After the course ended in Vienna, Brown—who will start UTC’s master’s program in psychological science this fall—took a train to Poland to visit Auschwitz.
“I just felt like I couldn’t be that close and not go,” she said.
“I’ve studied a lot of Jewish culture and Jewish traditions. I’ve taken my students to meet a rabbi. We went through a service. I’ve taken several students to meet survivors before. Even taking it to that level, which at that time was the ultimate level to me … to be able to stand certain places, just like at Auschwitz … the gravity of it, it was really heavy. It made it complete.”
Forrest said what she observed during the “History of Psychology” trip helped her understand how people internalize trauma and how she’ll apply that insight as a future clinician.
“From my background, coming from a small town and coming from a small school, there were just a lot of people who dealt with things very similarly,” Forrest said. “Getting to see firsthand how people’s brains work differently … as I approach treating patients, I gained the understanding that everybody processes things differently. One thing that works for one patient may not work for another.”
For Stephens, the connection to Freud’s legacy was more than symbolic.
“When you are a psych major, you hear about Sigmund Freud in every class you ever take. There’s no way to escape it,” she said with a laugh. “But I think this way I got to actually see it in person and understand the significance of what he did in the field. Instead of just hearing it in class and thinking, ‘Oh, here we go again with Sigmund Freud,’ now I actually got to see it. That was powerful.”
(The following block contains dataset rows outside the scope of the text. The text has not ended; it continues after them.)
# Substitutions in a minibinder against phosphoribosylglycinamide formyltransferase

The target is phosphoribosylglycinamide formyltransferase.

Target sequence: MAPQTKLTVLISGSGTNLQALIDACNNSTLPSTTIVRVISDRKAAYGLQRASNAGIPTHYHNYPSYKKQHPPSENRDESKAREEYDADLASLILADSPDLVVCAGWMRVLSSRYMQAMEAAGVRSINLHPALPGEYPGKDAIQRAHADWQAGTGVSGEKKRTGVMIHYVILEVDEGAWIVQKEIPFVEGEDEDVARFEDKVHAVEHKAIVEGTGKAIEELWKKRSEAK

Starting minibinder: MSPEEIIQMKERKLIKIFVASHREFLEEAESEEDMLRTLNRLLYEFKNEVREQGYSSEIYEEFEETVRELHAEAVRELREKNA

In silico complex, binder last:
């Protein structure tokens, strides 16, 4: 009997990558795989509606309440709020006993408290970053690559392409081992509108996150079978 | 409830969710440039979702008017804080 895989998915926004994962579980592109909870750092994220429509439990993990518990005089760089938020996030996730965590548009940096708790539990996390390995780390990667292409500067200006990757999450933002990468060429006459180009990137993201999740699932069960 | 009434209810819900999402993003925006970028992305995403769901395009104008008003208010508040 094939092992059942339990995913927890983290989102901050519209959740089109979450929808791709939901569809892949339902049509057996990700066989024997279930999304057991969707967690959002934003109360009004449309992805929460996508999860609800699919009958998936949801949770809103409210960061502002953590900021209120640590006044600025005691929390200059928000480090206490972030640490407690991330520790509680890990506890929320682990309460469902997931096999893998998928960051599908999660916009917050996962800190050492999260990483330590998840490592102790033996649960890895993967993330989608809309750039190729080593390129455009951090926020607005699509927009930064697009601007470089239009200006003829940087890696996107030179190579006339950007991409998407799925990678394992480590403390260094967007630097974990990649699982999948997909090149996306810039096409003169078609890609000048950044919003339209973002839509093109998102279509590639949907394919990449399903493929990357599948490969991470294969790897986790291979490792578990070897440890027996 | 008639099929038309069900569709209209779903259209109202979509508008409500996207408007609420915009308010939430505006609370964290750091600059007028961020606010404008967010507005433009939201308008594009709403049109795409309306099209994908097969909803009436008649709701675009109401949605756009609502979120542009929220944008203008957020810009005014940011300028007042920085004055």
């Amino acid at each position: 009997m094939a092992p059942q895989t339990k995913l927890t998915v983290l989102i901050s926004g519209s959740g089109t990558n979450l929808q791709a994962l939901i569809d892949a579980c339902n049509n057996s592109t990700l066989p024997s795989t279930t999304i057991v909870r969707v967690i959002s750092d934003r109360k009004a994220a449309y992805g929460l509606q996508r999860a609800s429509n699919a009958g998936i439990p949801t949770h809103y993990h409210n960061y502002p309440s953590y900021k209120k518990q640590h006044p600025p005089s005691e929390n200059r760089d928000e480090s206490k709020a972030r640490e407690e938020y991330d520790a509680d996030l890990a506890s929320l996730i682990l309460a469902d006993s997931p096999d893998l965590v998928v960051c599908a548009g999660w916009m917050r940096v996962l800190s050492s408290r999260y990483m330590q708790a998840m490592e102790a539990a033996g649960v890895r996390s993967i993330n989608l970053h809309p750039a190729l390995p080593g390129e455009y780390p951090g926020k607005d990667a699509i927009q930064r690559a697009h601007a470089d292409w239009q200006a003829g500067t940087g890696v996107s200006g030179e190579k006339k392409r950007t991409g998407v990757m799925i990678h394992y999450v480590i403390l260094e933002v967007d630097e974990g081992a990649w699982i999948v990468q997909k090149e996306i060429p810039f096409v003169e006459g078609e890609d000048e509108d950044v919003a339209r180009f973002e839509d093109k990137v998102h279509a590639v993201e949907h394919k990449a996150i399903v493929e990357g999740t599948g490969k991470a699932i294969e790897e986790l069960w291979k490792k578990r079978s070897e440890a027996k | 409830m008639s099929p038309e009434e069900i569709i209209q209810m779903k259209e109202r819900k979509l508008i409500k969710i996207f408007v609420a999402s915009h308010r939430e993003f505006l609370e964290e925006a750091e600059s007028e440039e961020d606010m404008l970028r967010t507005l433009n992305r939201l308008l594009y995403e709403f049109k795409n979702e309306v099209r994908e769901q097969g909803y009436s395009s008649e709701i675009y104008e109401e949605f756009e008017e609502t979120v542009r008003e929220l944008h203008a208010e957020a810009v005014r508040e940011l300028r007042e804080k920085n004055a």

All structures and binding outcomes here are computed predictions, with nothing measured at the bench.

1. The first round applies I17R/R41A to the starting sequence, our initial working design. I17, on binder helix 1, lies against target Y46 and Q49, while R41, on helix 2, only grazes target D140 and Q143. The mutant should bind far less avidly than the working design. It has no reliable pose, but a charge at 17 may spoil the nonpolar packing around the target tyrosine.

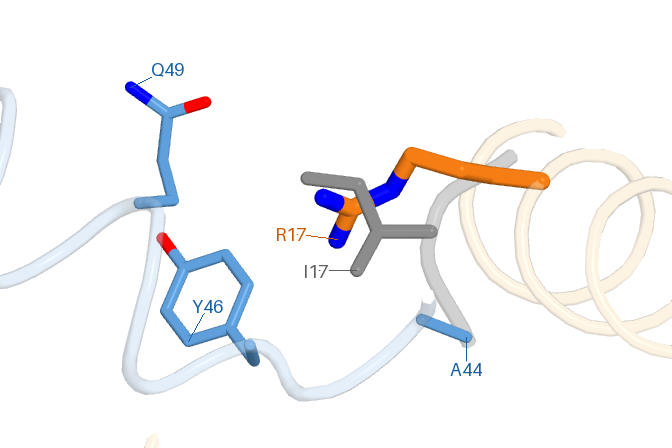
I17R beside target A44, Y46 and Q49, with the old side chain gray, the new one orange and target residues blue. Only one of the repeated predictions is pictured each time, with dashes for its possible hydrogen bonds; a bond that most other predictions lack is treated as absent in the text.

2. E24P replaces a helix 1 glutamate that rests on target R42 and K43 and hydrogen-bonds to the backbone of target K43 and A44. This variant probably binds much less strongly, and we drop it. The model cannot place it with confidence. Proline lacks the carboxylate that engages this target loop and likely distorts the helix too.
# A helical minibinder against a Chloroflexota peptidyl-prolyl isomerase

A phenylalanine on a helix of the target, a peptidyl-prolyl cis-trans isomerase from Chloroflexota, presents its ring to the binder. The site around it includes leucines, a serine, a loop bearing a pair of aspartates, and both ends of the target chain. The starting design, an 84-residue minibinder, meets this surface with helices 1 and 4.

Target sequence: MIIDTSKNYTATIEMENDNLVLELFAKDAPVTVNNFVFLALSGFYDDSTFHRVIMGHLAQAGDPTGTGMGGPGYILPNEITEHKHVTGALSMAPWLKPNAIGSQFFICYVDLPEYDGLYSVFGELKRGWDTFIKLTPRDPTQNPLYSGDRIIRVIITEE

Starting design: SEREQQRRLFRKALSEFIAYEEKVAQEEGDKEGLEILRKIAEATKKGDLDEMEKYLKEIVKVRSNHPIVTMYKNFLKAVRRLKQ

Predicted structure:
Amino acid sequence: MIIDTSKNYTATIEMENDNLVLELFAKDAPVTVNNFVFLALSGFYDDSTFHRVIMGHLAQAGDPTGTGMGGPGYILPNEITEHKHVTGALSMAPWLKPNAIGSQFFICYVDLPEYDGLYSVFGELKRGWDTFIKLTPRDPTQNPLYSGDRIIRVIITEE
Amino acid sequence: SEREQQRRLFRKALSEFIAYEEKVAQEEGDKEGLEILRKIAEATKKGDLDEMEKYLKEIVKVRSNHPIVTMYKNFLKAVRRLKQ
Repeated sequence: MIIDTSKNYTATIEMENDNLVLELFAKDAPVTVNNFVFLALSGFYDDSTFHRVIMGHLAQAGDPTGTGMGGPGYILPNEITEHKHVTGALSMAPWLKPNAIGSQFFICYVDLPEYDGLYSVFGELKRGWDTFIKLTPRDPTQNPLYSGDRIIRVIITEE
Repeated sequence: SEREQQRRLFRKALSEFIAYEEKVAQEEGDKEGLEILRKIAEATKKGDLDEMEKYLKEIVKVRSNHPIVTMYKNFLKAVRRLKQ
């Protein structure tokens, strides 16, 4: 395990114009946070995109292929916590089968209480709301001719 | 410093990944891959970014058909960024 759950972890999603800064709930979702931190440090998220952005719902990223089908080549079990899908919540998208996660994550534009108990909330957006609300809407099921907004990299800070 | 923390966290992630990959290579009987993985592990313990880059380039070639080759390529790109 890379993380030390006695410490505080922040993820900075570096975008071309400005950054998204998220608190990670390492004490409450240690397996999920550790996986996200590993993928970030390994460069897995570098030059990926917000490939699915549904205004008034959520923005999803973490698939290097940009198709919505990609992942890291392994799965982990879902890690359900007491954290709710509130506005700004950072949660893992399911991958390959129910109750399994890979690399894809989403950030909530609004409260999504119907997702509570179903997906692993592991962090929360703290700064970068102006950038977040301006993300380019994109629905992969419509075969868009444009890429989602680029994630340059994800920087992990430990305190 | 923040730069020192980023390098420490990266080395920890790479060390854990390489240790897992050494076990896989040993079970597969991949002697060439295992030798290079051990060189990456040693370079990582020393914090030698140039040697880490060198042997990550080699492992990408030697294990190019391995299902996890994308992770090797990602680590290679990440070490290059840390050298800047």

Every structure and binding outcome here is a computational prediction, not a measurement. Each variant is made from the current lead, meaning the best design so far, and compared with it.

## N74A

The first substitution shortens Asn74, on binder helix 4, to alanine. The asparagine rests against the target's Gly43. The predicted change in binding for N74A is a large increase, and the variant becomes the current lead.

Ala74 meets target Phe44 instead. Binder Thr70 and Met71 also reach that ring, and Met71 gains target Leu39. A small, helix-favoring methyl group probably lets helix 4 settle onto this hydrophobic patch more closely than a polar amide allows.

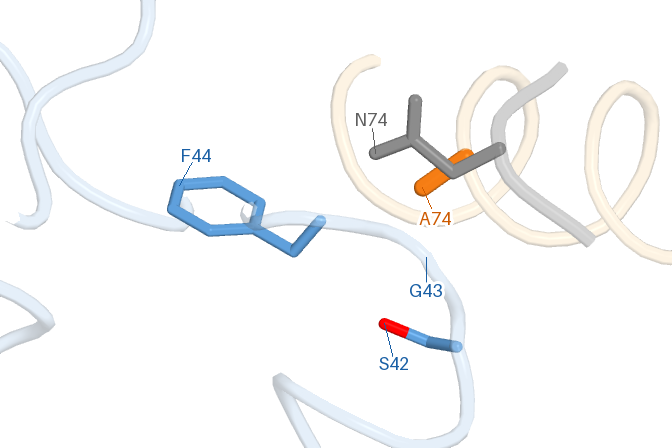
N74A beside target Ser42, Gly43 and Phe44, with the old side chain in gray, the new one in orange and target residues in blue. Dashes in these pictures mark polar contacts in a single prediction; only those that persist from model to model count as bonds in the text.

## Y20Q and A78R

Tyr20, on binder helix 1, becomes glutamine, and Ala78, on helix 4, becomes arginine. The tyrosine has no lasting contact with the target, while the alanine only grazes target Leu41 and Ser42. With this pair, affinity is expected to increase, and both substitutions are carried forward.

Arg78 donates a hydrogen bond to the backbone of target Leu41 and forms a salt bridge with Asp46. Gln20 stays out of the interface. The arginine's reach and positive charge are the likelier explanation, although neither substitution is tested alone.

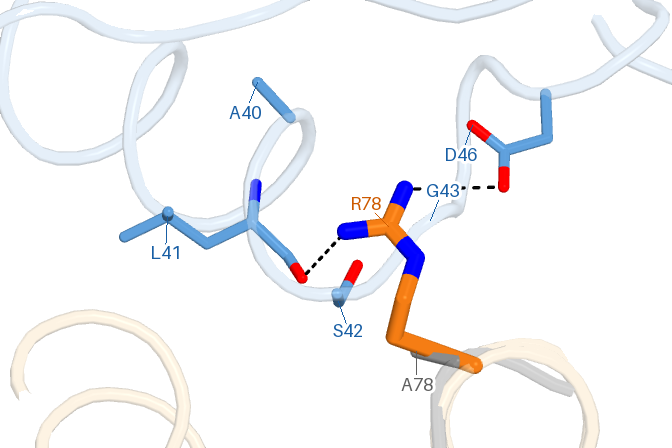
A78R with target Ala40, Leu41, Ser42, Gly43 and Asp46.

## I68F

For Brown, who called Frankl her favorite author, visiting his apartment in Vienna brought years of reading into sharper focus.
“To look through his actual thesis of how he came up with logotherapy and stuff was incredible,” she said. “There’s so many experiences that happened on that trip. It’s hard to cover all of them. The trip was completely amazing.”
While students paid for the course, Eschman required them to apply for at least one scholarship to reduce the financial burden.
“This year’s group earned about $35,000 in scholarships,” he said. “One of this year’s students had never even been on an airplane before. To see them grow over just two weeks—to see their awareness, their confidence, their curiosity—it was incredibly rewarding.”